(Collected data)
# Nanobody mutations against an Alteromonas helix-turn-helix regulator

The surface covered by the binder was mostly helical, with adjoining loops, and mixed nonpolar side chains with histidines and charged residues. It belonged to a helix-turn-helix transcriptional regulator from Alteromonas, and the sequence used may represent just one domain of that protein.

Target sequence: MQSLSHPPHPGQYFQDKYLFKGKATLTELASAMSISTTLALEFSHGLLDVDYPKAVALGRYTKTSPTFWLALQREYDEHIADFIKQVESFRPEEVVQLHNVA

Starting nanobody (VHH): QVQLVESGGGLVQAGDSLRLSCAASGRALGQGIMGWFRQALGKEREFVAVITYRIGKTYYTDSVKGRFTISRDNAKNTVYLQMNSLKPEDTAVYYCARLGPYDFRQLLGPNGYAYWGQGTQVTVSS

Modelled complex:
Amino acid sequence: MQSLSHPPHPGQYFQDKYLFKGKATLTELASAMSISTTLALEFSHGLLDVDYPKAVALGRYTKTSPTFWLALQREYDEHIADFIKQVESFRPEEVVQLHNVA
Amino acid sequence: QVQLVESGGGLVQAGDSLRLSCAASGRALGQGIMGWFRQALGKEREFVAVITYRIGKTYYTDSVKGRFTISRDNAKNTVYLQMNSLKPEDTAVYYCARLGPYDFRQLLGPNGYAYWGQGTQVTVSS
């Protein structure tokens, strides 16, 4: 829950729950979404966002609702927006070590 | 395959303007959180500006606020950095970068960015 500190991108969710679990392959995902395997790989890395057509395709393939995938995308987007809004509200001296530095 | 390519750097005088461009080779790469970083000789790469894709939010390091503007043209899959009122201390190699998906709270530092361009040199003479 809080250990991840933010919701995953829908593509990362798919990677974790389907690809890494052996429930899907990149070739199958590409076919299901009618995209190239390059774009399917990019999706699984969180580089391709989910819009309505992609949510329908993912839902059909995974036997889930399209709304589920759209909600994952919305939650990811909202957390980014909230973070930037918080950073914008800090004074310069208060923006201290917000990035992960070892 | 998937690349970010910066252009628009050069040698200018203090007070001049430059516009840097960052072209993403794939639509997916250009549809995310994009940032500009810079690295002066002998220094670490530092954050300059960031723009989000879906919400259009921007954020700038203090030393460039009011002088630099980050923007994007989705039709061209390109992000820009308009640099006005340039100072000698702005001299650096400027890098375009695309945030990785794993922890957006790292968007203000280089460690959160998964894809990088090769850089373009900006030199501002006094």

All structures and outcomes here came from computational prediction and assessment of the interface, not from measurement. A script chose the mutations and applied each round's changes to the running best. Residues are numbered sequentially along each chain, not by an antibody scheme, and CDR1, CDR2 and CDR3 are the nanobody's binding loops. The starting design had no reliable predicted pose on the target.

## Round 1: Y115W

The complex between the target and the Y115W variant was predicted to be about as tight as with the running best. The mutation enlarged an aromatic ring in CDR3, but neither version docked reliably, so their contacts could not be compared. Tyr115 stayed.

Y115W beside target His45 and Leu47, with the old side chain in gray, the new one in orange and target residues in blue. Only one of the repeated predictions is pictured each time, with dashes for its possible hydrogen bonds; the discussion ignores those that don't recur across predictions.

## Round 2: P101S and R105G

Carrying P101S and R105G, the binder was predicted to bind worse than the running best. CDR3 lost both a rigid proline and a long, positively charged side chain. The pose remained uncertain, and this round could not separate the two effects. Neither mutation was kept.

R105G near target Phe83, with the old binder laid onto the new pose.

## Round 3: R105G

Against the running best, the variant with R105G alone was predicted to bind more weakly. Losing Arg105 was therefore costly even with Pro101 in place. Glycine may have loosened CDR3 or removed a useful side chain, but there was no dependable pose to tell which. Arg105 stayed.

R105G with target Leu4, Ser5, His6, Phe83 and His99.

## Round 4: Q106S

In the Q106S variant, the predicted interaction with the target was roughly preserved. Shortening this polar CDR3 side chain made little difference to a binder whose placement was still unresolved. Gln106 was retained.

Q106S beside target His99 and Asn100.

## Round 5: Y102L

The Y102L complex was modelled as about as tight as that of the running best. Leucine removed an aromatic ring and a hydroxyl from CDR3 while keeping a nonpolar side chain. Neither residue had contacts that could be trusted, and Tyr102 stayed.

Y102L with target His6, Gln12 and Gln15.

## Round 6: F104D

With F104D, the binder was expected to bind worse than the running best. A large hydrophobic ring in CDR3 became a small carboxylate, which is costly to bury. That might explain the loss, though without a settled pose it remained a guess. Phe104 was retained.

* [Task goal]: Given the records above, reproduce precisely and only the lines between the line holding "Against the running" and the line holding "## Round 5: Y102L", inclusive.

* [Task answer]:
Against the running best, the variant with R105G alone was predicted to bind more weakly. Losing Arg105 was therefore costly even with Pro101 in place. Glycine may have loosened CDR3 or removed a useful side chain, but there was no dependable pose to tell which. Arg105 stayed.

R105G with target Leu4, Ser5, His6, Phe83 and His99.

## Round 4: Q106S

In the Q106S variant, the predicted interaction with the target was roughly preserved. Shortening this polar CDR3 side chain made little difference to a binder whose placement was still unresolved. Gln106 was retained.

Q106S beside target His99 and Asn100.

## Round 5: Y102L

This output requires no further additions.